__Activity__. Gather each line containing the string "diphosphatase" from these entries.

[Listed records Boundary: Start]

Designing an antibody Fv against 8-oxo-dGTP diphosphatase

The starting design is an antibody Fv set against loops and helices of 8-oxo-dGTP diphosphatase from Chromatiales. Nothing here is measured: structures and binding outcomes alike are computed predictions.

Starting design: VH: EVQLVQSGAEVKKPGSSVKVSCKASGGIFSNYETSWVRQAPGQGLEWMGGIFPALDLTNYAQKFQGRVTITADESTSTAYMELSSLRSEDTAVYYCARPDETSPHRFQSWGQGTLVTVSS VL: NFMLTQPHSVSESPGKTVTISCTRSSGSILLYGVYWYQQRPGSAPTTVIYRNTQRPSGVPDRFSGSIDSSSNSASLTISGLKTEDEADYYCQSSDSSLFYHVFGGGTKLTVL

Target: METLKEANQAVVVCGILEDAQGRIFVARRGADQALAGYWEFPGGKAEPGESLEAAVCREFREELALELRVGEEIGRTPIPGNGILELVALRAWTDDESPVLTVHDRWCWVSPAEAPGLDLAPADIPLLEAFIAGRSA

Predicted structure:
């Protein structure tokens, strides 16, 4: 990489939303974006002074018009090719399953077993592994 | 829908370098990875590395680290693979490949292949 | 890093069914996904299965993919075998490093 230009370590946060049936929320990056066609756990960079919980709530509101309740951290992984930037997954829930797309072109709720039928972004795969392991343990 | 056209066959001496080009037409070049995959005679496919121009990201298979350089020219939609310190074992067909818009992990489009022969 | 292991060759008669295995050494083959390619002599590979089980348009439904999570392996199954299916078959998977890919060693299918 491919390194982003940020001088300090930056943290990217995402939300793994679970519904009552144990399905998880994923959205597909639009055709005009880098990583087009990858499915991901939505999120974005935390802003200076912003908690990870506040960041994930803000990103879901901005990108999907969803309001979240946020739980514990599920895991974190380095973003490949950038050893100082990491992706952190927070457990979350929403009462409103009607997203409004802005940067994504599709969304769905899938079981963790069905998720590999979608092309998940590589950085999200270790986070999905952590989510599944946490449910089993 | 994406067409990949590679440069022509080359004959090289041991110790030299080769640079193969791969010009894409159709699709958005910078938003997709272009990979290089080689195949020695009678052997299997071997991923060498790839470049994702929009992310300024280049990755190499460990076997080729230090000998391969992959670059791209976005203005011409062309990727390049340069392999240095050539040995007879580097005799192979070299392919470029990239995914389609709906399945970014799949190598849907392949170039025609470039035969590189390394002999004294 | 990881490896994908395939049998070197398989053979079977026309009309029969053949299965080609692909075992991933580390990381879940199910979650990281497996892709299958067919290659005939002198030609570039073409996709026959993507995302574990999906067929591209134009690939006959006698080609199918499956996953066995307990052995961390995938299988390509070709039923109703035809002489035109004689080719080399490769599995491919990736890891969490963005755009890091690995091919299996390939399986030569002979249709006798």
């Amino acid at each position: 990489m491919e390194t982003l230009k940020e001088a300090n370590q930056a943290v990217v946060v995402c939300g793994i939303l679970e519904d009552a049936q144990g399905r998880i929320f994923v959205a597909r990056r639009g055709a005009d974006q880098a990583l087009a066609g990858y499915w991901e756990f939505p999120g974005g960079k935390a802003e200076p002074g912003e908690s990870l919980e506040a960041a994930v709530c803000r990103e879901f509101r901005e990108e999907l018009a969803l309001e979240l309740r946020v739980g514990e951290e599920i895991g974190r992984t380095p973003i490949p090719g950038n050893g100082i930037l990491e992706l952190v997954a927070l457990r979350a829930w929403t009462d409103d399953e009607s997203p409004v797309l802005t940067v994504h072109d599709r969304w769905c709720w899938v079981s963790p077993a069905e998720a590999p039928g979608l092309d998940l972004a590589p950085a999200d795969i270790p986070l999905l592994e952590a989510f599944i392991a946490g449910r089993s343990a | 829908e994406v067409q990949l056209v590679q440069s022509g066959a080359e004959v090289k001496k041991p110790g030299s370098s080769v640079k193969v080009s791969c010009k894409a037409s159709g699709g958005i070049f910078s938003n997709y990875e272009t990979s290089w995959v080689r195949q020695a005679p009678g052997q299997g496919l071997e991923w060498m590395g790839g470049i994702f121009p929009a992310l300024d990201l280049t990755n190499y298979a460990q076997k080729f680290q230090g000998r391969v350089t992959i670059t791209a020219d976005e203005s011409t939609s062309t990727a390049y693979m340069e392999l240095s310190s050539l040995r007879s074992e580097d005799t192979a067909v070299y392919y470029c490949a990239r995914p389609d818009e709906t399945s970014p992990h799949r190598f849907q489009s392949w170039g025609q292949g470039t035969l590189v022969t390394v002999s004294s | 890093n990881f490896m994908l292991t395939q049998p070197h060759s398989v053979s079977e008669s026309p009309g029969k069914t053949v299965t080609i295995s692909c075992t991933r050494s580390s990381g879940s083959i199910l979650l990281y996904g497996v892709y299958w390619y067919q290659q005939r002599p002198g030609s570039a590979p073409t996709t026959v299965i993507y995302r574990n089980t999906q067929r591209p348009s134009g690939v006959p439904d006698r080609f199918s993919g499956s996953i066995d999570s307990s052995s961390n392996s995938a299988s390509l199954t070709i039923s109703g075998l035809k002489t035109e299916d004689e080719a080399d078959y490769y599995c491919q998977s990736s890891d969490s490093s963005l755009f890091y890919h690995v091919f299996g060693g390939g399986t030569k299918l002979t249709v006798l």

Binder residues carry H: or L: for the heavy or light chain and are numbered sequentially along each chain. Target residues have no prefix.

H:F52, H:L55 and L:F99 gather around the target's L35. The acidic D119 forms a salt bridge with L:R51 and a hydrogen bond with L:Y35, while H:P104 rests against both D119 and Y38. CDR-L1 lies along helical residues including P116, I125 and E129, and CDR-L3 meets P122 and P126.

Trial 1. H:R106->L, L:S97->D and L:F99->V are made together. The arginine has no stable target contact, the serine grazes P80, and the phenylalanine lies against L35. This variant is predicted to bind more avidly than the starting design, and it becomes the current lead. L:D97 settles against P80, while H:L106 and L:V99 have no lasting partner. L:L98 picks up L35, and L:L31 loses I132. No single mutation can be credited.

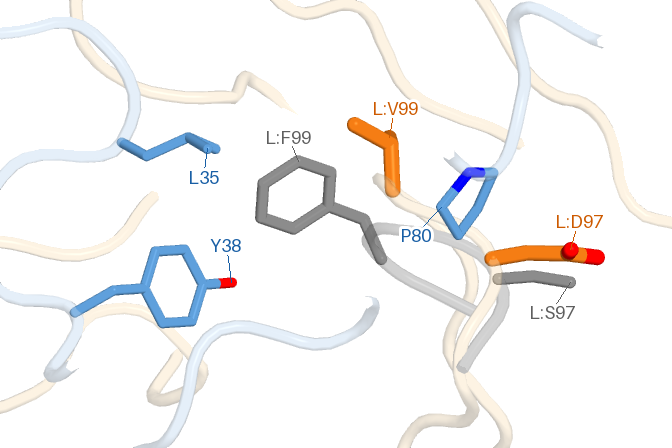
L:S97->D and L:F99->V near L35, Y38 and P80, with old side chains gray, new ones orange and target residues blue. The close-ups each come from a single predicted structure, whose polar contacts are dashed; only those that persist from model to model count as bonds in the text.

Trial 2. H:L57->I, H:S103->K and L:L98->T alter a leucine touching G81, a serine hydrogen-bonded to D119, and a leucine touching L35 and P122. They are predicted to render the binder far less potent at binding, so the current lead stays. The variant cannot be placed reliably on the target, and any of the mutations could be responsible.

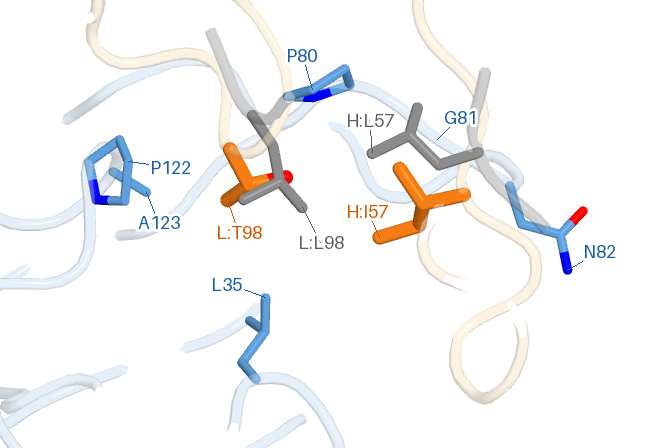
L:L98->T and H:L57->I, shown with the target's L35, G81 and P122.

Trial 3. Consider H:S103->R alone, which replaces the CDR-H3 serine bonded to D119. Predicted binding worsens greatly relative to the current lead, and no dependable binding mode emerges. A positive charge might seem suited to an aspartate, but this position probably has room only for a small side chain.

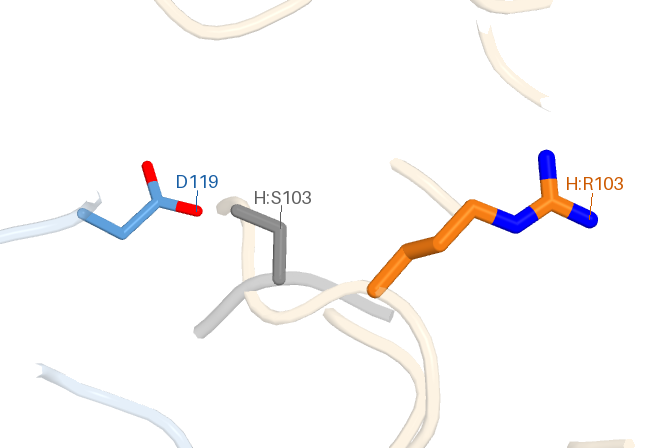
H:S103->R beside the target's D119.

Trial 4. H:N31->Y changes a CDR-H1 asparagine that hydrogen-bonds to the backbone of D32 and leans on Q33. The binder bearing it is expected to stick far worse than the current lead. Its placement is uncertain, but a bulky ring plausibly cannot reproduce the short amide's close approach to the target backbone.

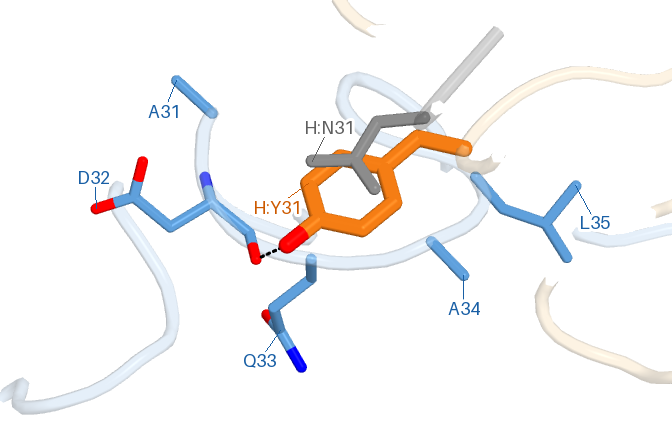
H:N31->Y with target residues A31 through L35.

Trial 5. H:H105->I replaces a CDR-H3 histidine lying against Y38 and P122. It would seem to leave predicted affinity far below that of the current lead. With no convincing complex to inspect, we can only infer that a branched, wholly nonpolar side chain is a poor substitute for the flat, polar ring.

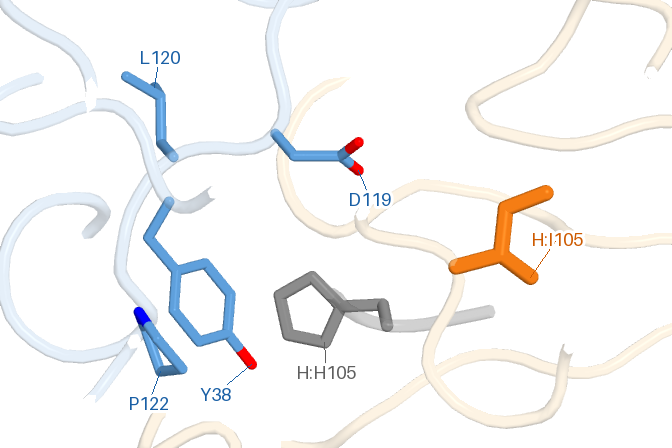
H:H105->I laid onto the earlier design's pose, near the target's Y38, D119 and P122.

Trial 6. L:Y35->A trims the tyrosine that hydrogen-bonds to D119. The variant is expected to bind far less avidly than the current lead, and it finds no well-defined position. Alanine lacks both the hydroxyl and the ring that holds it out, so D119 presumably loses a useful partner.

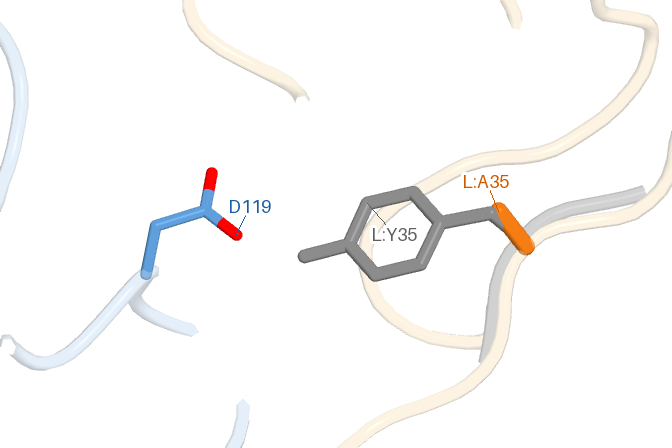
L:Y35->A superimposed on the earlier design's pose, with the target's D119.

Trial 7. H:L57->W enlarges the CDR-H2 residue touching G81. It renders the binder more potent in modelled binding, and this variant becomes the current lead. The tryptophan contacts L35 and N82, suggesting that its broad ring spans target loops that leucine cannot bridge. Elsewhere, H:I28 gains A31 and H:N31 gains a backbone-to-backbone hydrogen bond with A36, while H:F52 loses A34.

[Listed records Boundary: End]

__Problem solution__.
Designing an antibody Fv against 8-oxo-dGTP diphosphatase
The starting design is an antibody Fv set against loops and helices of 8-oxo-dGTP diphosphatase from Chromatiales. Nothing here is measured: structures and binding outcomes alike are computed predictions.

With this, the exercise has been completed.